Cuando creyó que la felicidad dependía de la forma de gobierno, mató por
razones políticas.
–Yo
leí un poema. Cada cual mata aquello que ama…
La
miró, sonrió, sacudió la cabeza.
–Después
de sueños demasiado largos, verdaderas pesadillas –explicó Hernández–, llegamos
al período actual. El hombre despierta, descubre lo que siempre supo, que la
felicidad depende de la salud, y se pone a matar por razones terapéuticas.
–Me
parece que voy a provocar una discusión con la mesa.
–No
veo por qué. ¿Alguien duda de que a cierta edad recibirá la visita del médico?

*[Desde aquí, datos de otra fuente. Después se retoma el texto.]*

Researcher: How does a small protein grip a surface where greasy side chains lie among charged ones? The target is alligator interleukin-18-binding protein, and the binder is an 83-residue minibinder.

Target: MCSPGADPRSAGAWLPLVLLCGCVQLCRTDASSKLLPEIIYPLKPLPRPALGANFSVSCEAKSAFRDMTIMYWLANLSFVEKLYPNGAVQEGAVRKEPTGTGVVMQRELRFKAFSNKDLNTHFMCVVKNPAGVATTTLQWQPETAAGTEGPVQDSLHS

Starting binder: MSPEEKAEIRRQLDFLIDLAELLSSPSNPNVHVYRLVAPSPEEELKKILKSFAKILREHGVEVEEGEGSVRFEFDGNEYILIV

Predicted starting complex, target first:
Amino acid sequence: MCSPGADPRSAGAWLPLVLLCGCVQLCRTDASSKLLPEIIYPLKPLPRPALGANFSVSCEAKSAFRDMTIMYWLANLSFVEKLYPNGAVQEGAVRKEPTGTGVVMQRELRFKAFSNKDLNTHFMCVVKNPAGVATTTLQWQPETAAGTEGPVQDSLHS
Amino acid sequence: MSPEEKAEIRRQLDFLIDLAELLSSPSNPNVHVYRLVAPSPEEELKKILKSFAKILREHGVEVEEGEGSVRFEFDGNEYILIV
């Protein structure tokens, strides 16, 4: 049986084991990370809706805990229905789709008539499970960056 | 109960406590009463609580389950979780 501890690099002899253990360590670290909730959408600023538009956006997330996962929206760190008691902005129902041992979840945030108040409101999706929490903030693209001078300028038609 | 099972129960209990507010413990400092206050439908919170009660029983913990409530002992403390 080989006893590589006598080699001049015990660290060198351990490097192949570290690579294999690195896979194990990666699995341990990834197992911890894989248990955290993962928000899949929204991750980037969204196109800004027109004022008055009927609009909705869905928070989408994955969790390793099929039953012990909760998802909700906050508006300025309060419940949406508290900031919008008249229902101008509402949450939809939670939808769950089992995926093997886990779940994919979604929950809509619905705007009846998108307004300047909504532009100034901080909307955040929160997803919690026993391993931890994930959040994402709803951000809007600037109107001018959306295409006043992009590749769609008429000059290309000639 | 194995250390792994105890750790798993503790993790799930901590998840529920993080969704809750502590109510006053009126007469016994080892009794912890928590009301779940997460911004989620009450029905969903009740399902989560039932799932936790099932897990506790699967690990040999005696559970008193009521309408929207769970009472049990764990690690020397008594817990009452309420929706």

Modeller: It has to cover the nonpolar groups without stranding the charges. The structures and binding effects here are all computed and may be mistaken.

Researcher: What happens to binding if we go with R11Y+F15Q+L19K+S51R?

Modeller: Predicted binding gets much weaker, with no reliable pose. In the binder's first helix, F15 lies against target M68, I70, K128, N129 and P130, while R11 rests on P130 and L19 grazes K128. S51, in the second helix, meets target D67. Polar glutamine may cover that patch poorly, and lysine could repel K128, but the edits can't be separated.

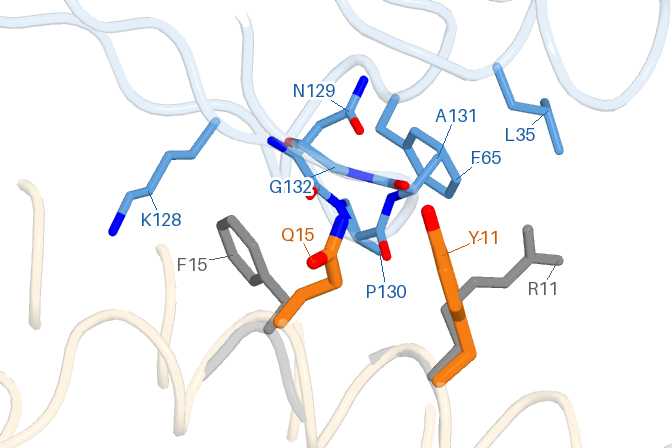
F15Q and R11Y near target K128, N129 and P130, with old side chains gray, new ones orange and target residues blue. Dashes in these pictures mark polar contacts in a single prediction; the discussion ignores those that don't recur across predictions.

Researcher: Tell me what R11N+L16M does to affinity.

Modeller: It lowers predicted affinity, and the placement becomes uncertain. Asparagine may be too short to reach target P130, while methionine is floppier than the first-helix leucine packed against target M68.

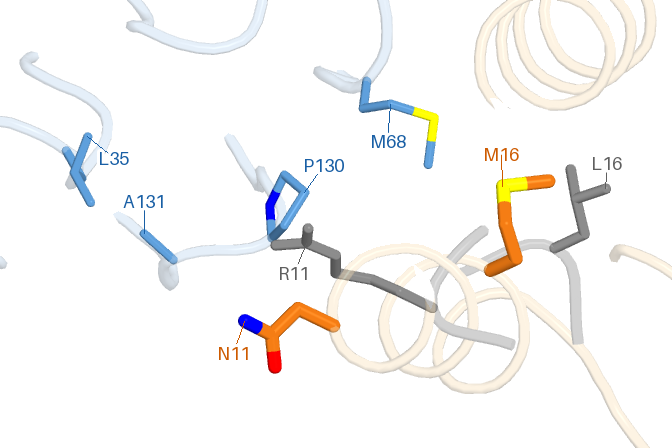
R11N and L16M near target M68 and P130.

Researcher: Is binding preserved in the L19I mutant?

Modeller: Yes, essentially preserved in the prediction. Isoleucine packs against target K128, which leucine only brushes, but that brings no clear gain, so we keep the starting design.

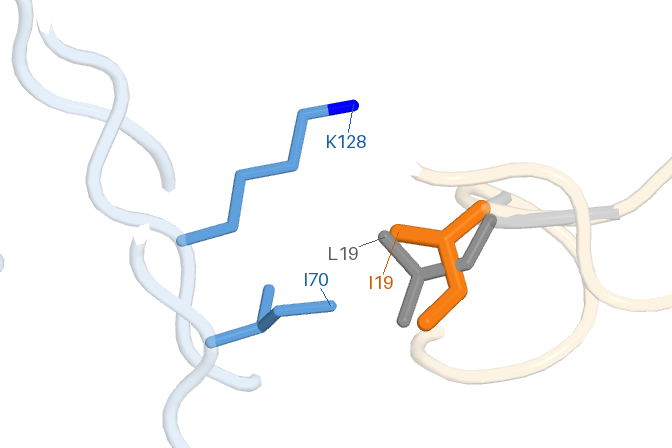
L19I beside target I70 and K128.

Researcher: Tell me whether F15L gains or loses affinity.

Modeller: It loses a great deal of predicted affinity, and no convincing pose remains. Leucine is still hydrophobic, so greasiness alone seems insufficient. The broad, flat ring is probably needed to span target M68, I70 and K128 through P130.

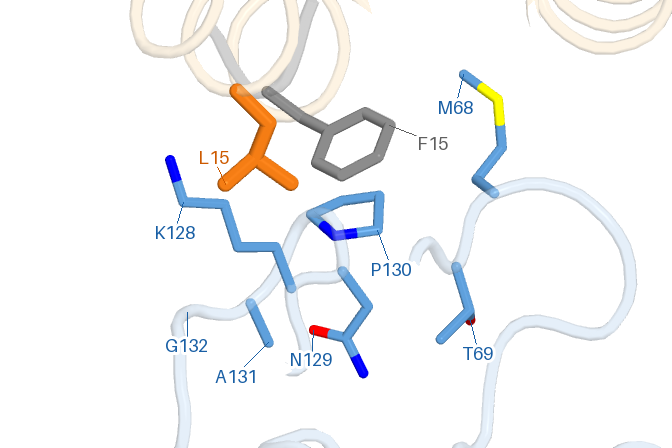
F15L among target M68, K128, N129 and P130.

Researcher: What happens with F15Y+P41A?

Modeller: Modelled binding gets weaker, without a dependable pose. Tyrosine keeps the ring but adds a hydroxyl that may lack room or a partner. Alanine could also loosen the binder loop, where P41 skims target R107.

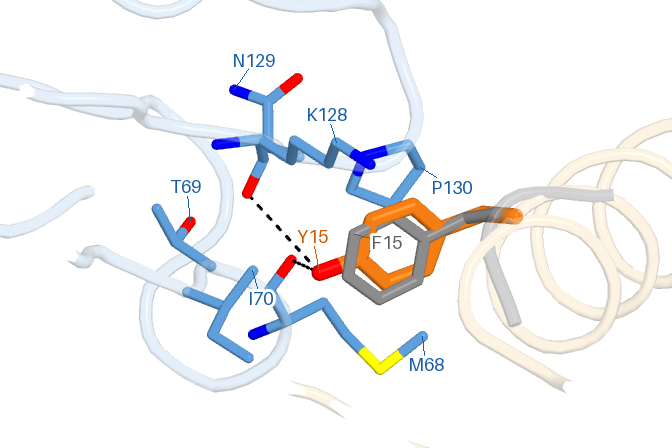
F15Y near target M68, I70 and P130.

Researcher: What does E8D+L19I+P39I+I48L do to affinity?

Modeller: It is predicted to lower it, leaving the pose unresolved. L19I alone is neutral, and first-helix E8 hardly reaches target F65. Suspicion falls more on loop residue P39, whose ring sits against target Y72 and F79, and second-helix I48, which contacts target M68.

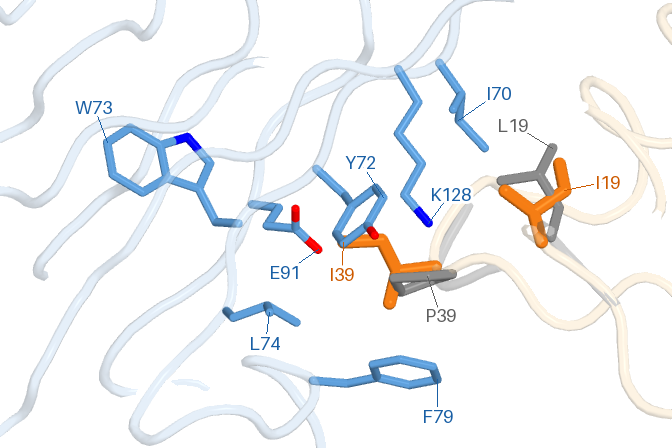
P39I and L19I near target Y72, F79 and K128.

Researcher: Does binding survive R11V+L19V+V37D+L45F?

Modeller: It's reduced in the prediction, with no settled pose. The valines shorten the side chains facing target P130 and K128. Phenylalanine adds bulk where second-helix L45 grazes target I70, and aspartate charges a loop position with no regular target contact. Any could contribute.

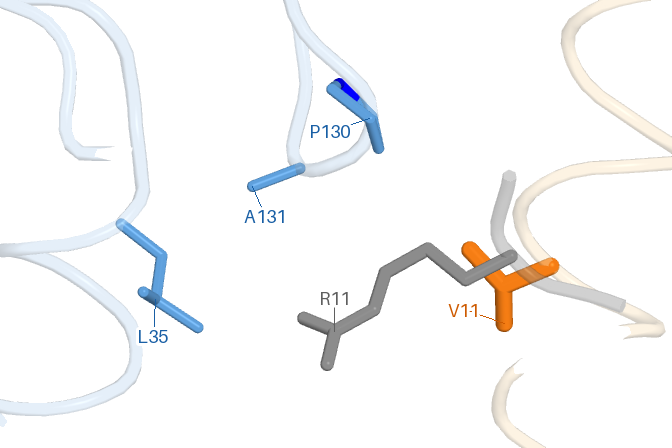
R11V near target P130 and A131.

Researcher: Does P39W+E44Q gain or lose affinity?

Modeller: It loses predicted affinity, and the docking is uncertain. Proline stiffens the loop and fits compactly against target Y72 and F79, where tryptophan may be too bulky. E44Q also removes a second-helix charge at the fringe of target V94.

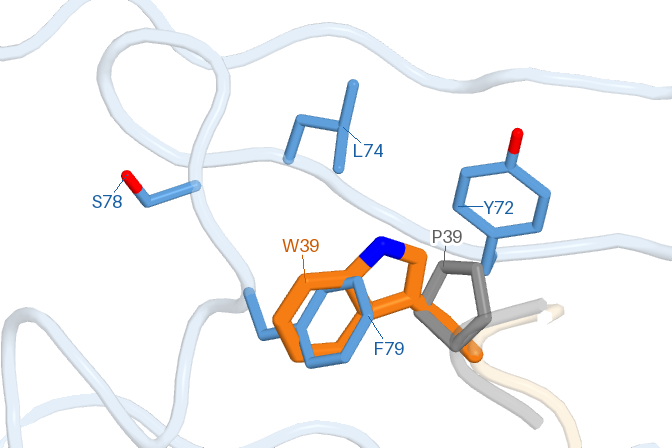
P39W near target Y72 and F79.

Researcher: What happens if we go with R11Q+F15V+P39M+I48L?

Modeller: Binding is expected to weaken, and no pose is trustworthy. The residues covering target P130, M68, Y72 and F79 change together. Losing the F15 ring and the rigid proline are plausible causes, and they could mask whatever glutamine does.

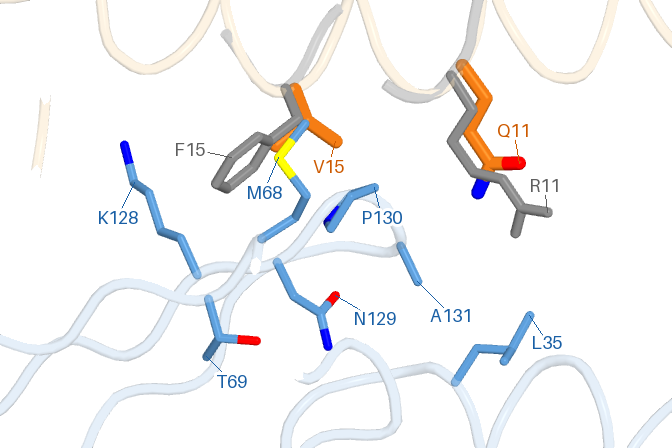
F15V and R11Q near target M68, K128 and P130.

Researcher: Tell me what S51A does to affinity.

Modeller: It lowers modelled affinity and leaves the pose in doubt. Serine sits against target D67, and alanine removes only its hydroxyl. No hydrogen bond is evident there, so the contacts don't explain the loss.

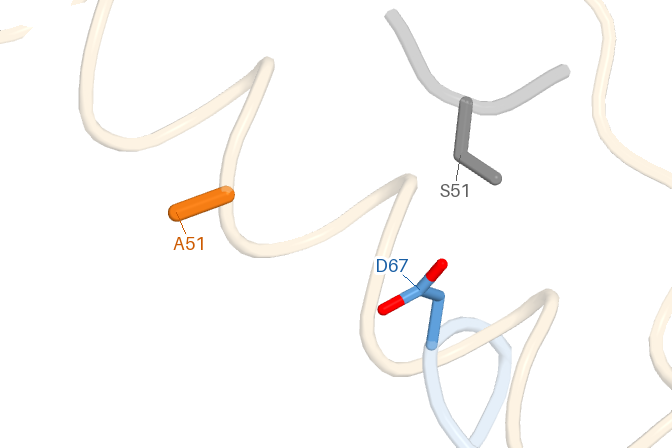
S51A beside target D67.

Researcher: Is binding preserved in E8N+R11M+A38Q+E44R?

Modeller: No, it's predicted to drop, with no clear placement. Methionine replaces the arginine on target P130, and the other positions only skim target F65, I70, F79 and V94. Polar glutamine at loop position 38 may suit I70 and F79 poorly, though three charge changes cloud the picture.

¿No es ésa una manera de matar? Por razones terapéuticas, desde luego. Una
manera de matar a toda la población.
–A
toda, no. Están los que se escapan a la otra Banda.
–Ahí
surge la amenaza de un segundo montón de muertos. Inmenso. Por razones
terapéuticas, también.
–Pero
eso –con aparente distracción dijo la chica, mientras se vestía– si les
declaramos la guerra.
–No
va a ser fácil. Entre los viejos decrépitos de la Banda Oriental hay
negociadores astutos, que siempre encuentran la manera de ceder algo sin
importancia.
–Me
dan asco –dijo Valeria, lista ya para salir–, pero que posterguen la guerra me
parece bien.
–Tarde
o temprano habrá que decidirse. No puede ser que en la otra Banda haya un foco
infeccioso, un caldo de cultivo de todas las pestes que nosotros hemos
eliminado. Salvo que alguien descubra la manera de frenar la vejez… Pero ¿qué
vas a contestar si te preguntan cómo empezó el tercer período?
–Cuando
ya nadie creía en los políticos, la medicina atrajo, apasionó, al género
humano, con sus grandes descubrimientos. Es la religión y la política de
nuestra época. Los médicos argentinos, del legendario Equipo del Calostro, un
día lograron la barrera de anticuerpos, durable y polivalente. Esto significó
la erradicación de las infecciones, pronto seguida por la del resto de las
enfermedades y por una extraordinaria prolongación de la juventud. Creímos que
no era posible ir más lejos. Poco después los uruguayos descubrieron el modo de
suprimir la muerte.
–Lo
que nuestro patriotismo recibió como una patada.
–Pero
ni los propios uruguayos lograron detener el envejecimiento.
–Menos
mal…
–Con
tus interrupciones pierdo el hilo –dijo Valeria y retomó el tono de recitación–.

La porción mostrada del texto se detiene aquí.